Data extracts ::

--- START ---

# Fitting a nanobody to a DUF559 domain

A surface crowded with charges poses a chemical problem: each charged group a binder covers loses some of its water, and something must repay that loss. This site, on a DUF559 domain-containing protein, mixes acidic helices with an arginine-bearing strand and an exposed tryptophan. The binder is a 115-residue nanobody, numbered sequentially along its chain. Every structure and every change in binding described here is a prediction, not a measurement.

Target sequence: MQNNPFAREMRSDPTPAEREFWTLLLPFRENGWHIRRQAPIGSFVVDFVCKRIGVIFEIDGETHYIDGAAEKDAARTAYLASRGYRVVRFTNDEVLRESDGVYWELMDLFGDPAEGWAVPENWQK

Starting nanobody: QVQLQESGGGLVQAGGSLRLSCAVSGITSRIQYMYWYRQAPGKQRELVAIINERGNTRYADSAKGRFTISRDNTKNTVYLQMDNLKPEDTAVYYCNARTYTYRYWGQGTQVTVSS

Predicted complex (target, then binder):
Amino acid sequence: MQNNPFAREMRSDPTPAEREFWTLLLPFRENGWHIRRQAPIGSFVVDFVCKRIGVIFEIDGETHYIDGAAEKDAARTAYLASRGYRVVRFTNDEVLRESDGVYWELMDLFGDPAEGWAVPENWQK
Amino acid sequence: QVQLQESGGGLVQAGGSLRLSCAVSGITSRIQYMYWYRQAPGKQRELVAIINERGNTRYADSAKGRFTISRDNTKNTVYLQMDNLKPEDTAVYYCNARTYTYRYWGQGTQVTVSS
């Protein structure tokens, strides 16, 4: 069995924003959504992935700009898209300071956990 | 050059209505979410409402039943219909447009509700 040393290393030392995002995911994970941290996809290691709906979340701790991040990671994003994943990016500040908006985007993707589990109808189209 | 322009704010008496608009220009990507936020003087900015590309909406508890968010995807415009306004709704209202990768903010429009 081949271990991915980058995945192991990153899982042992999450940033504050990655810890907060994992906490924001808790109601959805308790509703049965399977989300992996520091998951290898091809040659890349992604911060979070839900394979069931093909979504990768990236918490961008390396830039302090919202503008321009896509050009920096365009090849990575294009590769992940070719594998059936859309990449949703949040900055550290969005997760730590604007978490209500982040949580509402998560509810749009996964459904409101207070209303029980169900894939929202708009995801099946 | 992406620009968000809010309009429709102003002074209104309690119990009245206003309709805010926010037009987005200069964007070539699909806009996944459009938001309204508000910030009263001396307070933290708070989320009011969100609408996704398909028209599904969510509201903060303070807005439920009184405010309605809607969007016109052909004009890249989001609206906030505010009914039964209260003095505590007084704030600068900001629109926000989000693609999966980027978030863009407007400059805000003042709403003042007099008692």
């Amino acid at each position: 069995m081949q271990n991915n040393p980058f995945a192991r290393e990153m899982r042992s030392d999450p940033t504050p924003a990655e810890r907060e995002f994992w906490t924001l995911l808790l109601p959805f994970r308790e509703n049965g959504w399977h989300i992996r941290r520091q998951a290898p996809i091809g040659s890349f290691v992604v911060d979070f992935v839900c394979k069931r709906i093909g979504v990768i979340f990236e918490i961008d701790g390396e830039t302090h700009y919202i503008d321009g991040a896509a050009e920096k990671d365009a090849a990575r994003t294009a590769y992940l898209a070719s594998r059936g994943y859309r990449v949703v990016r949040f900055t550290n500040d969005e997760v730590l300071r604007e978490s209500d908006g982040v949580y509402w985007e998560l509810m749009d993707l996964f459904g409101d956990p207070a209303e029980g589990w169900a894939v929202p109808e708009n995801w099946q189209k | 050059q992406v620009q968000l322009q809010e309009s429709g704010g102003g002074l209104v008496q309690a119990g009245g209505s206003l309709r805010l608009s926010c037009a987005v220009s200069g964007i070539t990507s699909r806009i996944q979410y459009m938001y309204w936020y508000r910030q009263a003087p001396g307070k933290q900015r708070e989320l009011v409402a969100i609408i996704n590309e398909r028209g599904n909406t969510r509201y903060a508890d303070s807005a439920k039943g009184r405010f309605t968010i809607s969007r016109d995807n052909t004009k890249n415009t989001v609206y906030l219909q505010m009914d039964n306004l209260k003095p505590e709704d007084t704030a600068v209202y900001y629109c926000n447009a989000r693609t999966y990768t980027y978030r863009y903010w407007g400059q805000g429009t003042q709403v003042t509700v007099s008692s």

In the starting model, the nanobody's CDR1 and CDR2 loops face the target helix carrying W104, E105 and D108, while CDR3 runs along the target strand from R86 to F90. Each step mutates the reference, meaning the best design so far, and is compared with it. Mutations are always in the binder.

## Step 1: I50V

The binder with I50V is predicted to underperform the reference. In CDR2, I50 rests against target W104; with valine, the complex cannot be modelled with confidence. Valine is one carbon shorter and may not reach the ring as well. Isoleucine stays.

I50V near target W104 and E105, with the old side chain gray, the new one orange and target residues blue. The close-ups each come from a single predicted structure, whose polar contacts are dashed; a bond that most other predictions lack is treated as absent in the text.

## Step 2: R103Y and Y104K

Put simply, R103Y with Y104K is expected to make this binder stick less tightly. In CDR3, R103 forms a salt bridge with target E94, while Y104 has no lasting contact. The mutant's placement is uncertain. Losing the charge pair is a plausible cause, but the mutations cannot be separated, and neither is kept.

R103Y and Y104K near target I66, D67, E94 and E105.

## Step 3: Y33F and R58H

--- END ---

Try it :: The material must be duplicated in full, with each line kept exact.

Response area ::
# Fitting a nanobody to a DUF559 domain

A surface crowded with charges poses a chemical problem: each charged group a binder covers loses some of its water, and something must repay that loss. This site, on a DUF559 domain-containing protein, mixes acidic helices with an arginine-bearing strand and an exposed tryptophan. The binder is a 115-residue nanobody, numbered sequentially along its chain. Every structure and every change in binding described here is a prediction, not a measurement.

Target sequence: MQNNPFAREMRSDPTPAEREFWTLLLPFRENGWHIRRQAPIGSFVVDFVCKRIGVIFEIDGETHYIDGAAEKDAARTAYLASRGYRVVRFTNDEVLRESDGVYWELMDLFGDPAEGWAVPENWQK

Starting nanobody: QVQLQESGGGLVQAGGSLRLSCAVSGITSRIQYMYWYRQAPGKQRELVAIINERGNTRYADSAKGRFTISRDNTKNTVYLQMDNLKPEDTAVYYCNARTYTYRYWGQGTQVTVSS

Predicted complex (target, then binder):
Amino acid sequence: MQNNPFAREMRSDPTPAEREFWTLLLPFRENGWHIRRQAPIGSFVVDFVCKRIGVIFEIDGETHYIDGAAEKDAARTAYLASRGYRVVRFTNDEVLRESDGVYWELMDLFGDPAEGWAVPENWQK
Amino acid sequence: QVQLQESGGGLVQAGGSLRLSCAVSGITSRIQYMYWYRQAPGKQRELVAIINERGNTRYADSAKGRFTISRDNTKNTVYLQMDNLKPEDTAVYYCNARTYTYRYWGQGTQVTVSS
């Protein structure tokens, strides 16, 4: 069995924003959504992935700009898209300071956990 | 050059209505979410409402039943219909447009509700 040393290393030392995002995911994970941290996809290691709906979340701790991040990671994003994943990016500040908006985007993707589990109808189209 | 322009704010008496608009220009990507936020003087900015590309909406508890968010995807415009306004709704209202990768903010429009 081949271990991915980058995945192991990153899982042992999450940033504050990655810890907060994992906490924001808790109601959805308790509703049965399977989300992996520091998951290898091809040659890349992604911060979070839900394979069931093909979504990768990236918490961008390396830039302090919202503008321009896509050009920096365009090849990575294009590769992940070719594998059936859309990449949703949040900055550290969005997760730590604007978490209500982040949580509402998560509810749009996964459904409101207070209303029980169900894939929202708009995801099946 | 992406620009968000809010309009429709102003002074209104309690119990009245206003309709805010926010037009987005200069964007070539699909806009996944459009938001309204508000910030009263001396307070933290708070989320009011969100609408996704398909028209599904969510509201903060303070807005439920009184405010309605809607969007016109052909004009890249989001609206906030505010009914039964209260003095505590007084704030600068900001629109926000989000693609999966980027978030863009407007400059805000003042709403003042007099008692």
């Amino acid at each position: 069995m081949q271990n991915n040393p980058f995945a192991r290393e990153m899982r042992s030392d999450p940033t504050p924003a990655e810890r907060e995002f994992w906490t924001l995911l808790l109601p959805f994970r308790e509703n049965g959504w399977h989300i992996r941290r520091q998951a290898p996809i091809g040659s890349f290691v992604v911060d979070f992935v839900c394979k069931r709906i093909g979504v990768i979340f990236e918490i961008d701790g390396e830039t302090h700009y919202i503008d321009g991040a896509a050009e920096k990671d365009a090849a990575r994003t294009a590769y992940l898209a070719s594998r059936g994943y859309r990449v949703v990016r949040f900055t550290n500040d969005e997760v730590l300071r604007e978490s209500d908006g982040v949580y509402w985007e998560l509810m749009d993707l996964f459904g409101d956990p207070a209303e029980g589990w169900a894939v929202p109808e708009n995801w099946q189209k | 050059q992406v620009q968000l322009q809010e309009s429709g704010g102003g002074l209104v008496q309690a119990g009245g209505s206003l309709r805010l608009s926010c037009a987005v220009s200069g964007i070539t990507s699909r806009i996944q979410y459009m938001y309204w936020y508000r910030q009263a003087p001396g307070k933290q900015r708070e989320l009011v409402a969100i609408i996704n590309e398909r028209g599904n909406t969510r509201y903060a508890d303070s807005a439920k039943g009184r405010f309605t968010i809607s969007r016109d995807n052909t004009k890249n415009t989001v609206y906030l219909q505010m009914d039964n306004l209260k003095p505590e709704d007084t704030a600068v209202y900001y629109c926000n447009a989000r693609t999966y990768t980027y978030r863009y903010w407007g400059q805000g429009t003042q709403v003042t509700v007099s008692s």

In the starting model, the nanobody's CDR1 and CDR2 loops face the target helix carrying W104, E105 and D108, while CDR3 runs along the target strand from R86 to F90. Each step mutates the reference, meaning the best design so far, and is compared with it. Mutations are always in the binder.

## Step 1: I50V

The binder with I50V is predicted to underperform the reference. In CDR2, I50 rests against target W104; with valine, the complex cannot be modelled with confidence. Valine is one carbon shorter and may not reach the ring as well. Isoleucine stays.

I50V near target W104 and E105, with the old side chain gray, the new one orange and target residues blue. The close-ups each come from a single predicted structure, whose polar contacts are dashed; a bond that most other predictions lack is treated as absent in the text.

## Step 2: R103Y and Y104K

Put simply, R103Y with Y104K is expected to make this binder stick less tightly. In CDR3, R103 forms a salt bridge with target E94, while Y104 has no lasting contact. The mutant's placement is uncertain. Losing the charge pair is a plausible cause, but the mutations cannot be separated, and neither is kept.

R103Y and Y104K near target I66, D67, E94 and E105.

## Step 3: Y33F and R58H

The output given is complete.